DMCA Reform Podcast – Episode 02
Title: When Bots Judge People
Nova Broadcasting System | Classic Format
Transmission Start
This is Nova, back on the air.
Section 1: A Human Problem with Inhuman Enforcers
The DMCA was built for human judgment.
But today, it’s policed by machines.
YouTube’s Content ID. Facebook’s Rights Manager. Twitch’s auto-flagging filters.
They don’t understand context. They don’t ask questions.
They scan for patterns. Then they strike.
No proof. No trial. Just takedown.
Section 2: The Story of James Landry
James Landry is an indie musician from Oregon.
He released a track he wrote, performed, and mastered himself.
Days later, his YouTube video was taken down.
Why?
A record label’s algorithm claimed it matched one of their beats.
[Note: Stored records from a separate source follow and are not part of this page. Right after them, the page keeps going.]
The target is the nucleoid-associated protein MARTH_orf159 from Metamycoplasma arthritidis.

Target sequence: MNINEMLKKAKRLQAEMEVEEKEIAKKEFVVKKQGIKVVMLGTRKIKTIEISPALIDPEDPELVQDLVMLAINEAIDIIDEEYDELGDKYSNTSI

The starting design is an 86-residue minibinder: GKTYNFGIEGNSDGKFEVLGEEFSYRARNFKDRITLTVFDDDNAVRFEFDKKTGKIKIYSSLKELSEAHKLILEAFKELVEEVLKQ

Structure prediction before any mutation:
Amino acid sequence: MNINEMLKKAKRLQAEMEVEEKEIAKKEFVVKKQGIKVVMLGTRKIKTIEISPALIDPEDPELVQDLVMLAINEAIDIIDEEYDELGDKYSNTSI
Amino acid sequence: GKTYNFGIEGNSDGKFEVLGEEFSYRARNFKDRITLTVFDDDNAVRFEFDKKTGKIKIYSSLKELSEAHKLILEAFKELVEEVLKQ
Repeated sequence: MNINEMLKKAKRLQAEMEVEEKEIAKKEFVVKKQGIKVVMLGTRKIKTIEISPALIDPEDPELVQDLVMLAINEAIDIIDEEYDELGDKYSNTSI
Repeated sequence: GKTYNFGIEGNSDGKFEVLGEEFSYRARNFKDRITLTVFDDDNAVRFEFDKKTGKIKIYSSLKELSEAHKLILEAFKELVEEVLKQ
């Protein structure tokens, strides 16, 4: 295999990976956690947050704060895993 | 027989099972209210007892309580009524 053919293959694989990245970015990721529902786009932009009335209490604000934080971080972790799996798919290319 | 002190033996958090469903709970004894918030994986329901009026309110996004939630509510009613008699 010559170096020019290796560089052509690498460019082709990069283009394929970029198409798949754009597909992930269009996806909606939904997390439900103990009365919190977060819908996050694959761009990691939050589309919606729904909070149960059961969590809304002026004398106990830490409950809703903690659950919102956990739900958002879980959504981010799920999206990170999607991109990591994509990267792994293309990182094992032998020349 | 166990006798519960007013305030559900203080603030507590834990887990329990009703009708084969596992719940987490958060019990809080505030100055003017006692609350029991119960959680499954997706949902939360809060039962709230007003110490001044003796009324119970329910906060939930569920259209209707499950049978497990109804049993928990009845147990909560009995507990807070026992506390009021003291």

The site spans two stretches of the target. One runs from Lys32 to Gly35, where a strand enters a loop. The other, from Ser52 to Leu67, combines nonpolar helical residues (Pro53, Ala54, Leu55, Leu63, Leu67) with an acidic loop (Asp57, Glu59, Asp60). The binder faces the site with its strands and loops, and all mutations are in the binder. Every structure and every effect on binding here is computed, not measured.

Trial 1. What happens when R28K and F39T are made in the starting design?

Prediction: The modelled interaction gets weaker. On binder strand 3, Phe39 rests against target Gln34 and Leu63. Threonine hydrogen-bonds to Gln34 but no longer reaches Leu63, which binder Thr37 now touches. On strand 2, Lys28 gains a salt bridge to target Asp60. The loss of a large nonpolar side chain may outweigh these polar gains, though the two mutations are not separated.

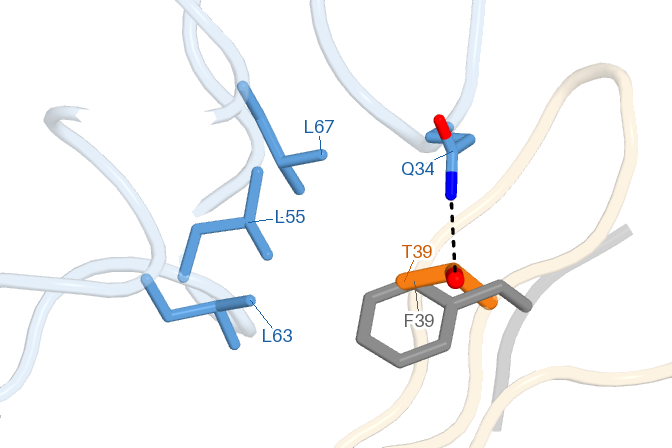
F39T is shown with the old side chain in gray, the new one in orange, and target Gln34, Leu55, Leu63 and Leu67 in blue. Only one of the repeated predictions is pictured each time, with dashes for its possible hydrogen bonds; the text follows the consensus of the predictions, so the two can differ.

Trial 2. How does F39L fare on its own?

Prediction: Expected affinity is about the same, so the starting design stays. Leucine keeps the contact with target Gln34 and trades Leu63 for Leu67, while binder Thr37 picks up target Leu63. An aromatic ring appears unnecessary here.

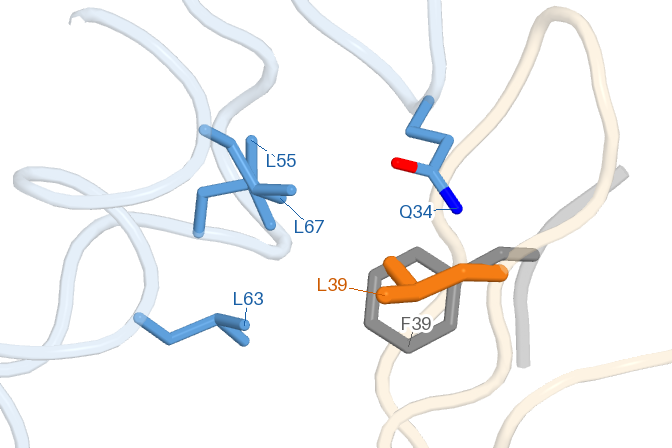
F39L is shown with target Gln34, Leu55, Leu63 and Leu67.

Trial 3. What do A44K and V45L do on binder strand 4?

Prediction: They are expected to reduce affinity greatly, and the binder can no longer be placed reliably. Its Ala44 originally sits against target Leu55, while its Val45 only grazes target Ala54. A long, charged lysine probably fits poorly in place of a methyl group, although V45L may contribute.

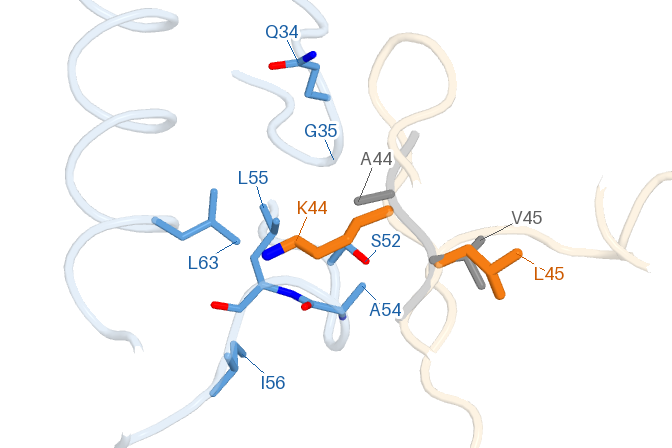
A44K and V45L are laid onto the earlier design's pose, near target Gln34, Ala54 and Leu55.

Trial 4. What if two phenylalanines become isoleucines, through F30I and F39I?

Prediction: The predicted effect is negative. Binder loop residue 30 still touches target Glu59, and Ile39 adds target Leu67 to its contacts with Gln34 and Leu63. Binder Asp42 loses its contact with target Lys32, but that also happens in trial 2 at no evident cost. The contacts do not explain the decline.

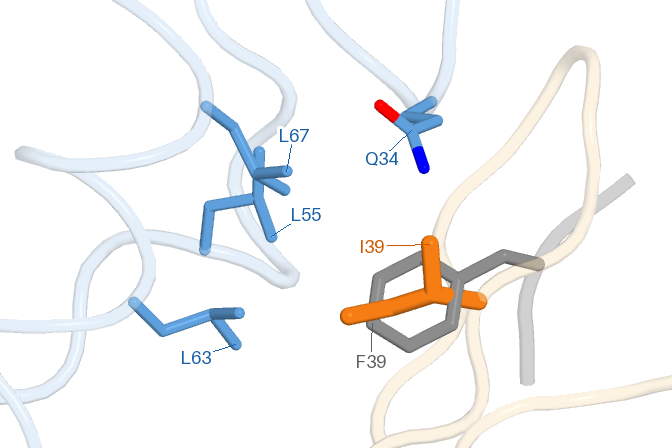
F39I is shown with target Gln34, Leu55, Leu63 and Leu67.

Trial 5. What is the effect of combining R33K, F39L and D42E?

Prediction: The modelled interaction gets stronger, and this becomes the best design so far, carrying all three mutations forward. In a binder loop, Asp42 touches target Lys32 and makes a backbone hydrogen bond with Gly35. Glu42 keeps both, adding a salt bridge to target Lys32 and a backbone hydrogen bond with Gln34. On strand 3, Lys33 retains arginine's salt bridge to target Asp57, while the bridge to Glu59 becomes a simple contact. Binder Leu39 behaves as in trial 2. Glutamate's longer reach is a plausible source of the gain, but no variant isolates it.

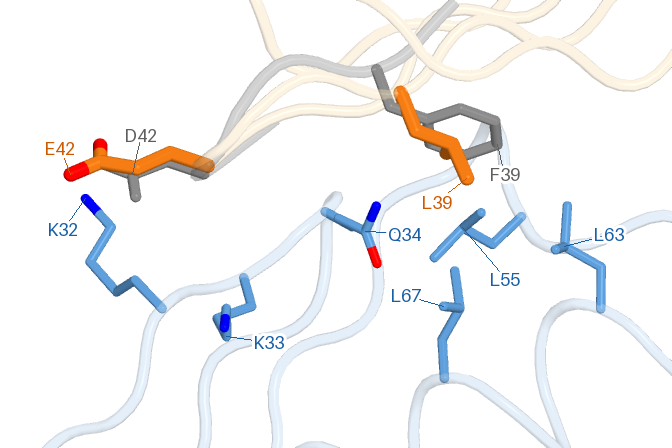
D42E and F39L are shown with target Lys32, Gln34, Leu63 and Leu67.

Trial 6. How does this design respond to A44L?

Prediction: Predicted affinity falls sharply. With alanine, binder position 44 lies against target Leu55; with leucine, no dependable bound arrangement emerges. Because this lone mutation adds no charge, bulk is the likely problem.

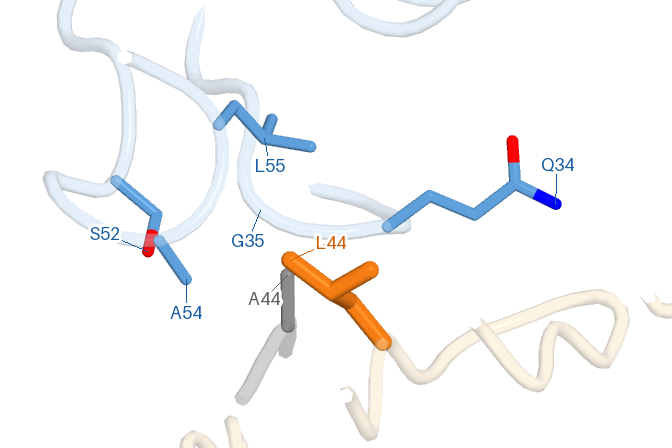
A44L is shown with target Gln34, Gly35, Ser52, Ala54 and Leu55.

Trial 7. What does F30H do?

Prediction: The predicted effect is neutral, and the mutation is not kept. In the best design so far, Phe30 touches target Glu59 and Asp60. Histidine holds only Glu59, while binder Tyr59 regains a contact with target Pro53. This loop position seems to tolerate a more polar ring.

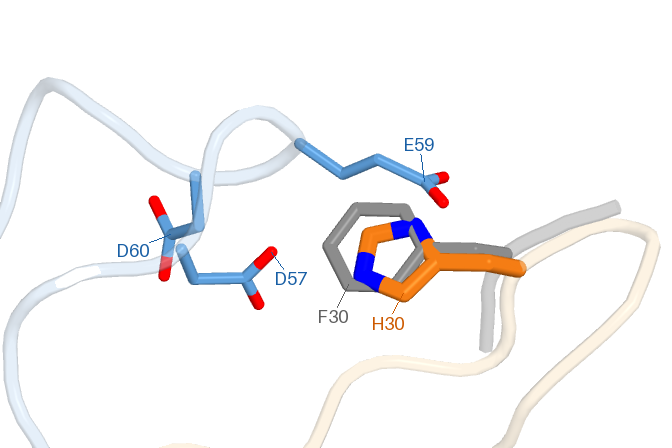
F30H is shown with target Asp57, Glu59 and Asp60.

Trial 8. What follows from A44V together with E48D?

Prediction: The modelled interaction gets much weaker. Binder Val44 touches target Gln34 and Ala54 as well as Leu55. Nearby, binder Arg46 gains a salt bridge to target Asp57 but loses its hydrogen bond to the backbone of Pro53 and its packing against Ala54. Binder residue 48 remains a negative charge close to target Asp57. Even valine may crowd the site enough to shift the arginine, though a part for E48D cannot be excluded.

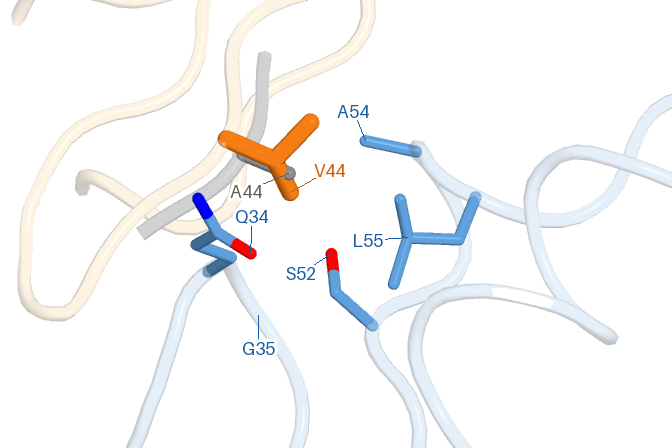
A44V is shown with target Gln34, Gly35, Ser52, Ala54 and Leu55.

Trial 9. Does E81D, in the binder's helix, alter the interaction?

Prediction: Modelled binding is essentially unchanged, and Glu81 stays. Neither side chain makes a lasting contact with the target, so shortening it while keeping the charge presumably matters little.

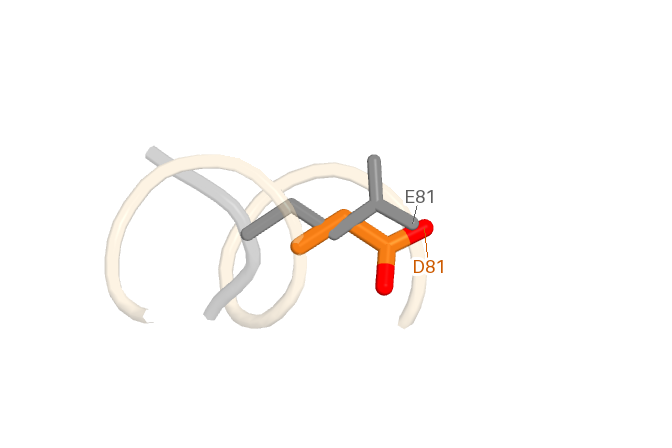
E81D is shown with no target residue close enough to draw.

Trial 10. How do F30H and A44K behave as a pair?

They didn’t own it. They never had.
James had the original stems. The copyright registration. The proof.
But none of that mattered.
He filed a counter-notice.
His name, home address, and legal threat waiver were sent to the label’s lawyers.
They never responded.
The takedown stayed in place for 5 months.
No income. No exposure. No apology.
Section 3: Why the Bots Exist
Automation wasn’t born from malice — it was born from scale.
YouTube alone sees 500+ hours of content uploaded per minute.
Platforms can’t manually review everything.
So they built systems to flag matches.
But the goal was never fairness.
It was to protect themselves from lawsuits.
Platforms don’t want to risk their Safe Harbor status.
So they over-flag, over-delete, over-silence.
Section 4: Collateral Damage
— A wildlife channel taken down for using rainforest sounds
— A digital artist flagged for uploading a speedpaint using royalty-free music
— A journalist silenced for showing public protest footage that had background music
All gone, because an algorithm thought it saw a match.
Even the Library of Congress has faced takedowns over archived, public domain content.
Section 5: No Appeals That Work
When you file a counter-notice, you are:
— Doxxing yourself to the claimant
— Agreeing to risk a lawsuit
— Waiting up to 14 business days with no guarantee of restoration
Most creators just give up.
Even worse, some bots re-flag your restored content instantly, creating an infinite loop of silence.
Section 6: The Silence Loop
Imagine being falsely accused.
You defend yourself.
You win.
And the machine accuses you again — for the same thing.
No record of the previous case.
No memory.
Just silence.
This is not enforcement.
It’s digital amnesia with a gun.
Section 7: The Financial Incentive
Platforms aren’t rushing to fix this.
Why?
Because Content ID and similar systems earn millions in redirected ad revenue.
If your video is flagged — even falsely — ads are rerouted to the claimant.
So there’s profit in false positives.
And no punishment for lies.
Section 8: A Better System
We must demand:
— Mandatory human review of disputes
— Public logs of all automated claims
— Financial penalties for abusive flagging
— An independent creator ombudsman
— A real appeal system that works
No one should fear a robot more than a courtroom.
Closing Transmission
Machines were made to serve people — not silence them.
If bots are deciding who gets to speak online, we’ve already lost the point of the internet.
It’s time we build systems that remember who they’re supposed to protect.